小说蕴含着丰富的叙事现象,成为叙事学家一试身手的绝好对象。尽管在叙事学的初创期,理论家表现出囊括人类一切叙事形态的雄心壮志,后经典阶段,叙事学家们不断在影视、服装、广告等领域开疆拓土,安塞加尔·纽宁也曾指出:“由于对不可靠叙述的文类范围还未做出恰当的界定和测量,所以不同文类、媒介和学科中的不可靠叙述问题便成为一个十分肥沃的研究领域。”[2] 然而,以小说文本为对象的叙事研究无论在深度还是广度上,都让其他研究对象难以望其项背。实际上,对于影视、广告、法律文本等叙事现象的研究往往是从小说叙事研究中汲取理论资源,运用已有的术语、概念、范畴进行理论阐释。不可靠叙述理论是在西方文学实践和文论语境下产生的。布斯在提出这一概念时,主要基于20世纪以来西方文学发展现状,即文本叙述的可靠性问题越来越值得怀疑,尤其是大量出现儿童、白痴等各种类型的不可靠叙述者。因而,本书将主要探讨以小说为代表的叙事性文学作品中的不可靠叙述。

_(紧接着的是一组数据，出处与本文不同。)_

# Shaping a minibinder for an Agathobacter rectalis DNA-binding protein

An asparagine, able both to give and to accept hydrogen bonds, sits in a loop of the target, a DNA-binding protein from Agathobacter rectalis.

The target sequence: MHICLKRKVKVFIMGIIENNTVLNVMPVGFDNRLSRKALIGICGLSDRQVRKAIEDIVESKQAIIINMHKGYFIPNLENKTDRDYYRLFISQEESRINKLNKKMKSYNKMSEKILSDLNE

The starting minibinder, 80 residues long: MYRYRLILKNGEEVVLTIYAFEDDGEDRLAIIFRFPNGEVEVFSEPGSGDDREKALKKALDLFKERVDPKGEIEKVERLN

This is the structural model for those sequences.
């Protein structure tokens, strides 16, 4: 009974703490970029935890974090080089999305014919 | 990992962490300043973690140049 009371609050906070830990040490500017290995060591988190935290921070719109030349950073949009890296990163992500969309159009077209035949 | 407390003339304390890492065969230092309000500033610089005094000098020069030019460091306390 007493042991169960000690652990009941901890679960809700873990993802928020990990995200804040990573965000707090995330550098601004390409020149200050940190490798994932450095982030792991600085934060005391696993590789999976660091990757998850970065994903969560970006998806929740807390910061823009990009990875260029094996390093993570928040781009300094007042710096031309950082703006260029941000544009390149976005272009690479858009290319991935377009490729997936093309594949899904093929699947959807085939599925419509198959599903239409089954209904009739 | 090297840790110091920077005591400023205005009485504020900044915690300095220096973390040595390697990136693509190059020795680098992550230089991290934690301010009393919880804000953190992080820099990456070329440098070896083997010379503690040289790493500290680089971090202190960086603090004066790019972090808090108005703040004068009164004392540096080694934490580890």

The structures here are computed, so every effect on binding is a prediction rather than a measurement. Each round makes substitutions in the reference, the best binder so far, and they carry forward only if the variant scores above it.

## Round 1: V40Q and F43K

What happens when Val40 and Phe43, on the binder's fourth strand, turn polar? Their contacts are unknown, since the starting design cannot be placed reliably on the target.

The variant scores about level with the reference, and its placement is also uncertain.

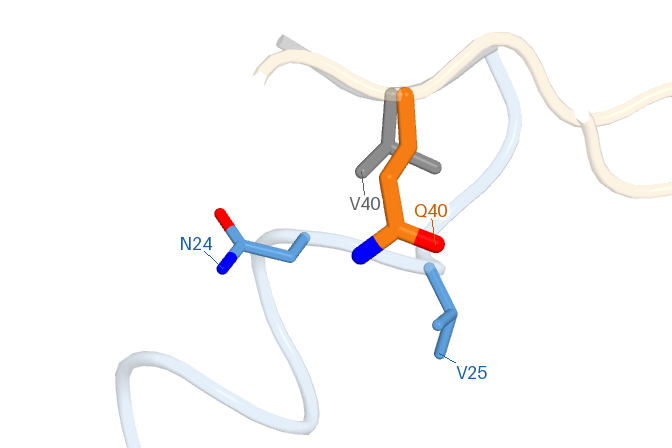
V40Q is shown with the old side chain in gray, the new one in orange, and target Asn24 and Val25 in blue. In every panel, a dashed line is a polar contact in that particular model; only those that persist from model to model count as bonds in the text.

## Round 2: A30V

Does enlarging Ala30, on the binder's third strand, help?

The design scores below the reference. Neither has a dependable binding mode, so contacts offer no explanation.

不可靠叙述理论是在西方文学实践和文论语境下产生的。布斯在提出这一概念时,主要基于20世纪以来西方文学发展现状,即文本叙述的可靠性问题越来越值得怀疑,尤其是大量出现儿童、白痴等各种类型的不可靠叙述者。本书对于不可靠叙述的研究以20世纪以来的文学文本为主要样本。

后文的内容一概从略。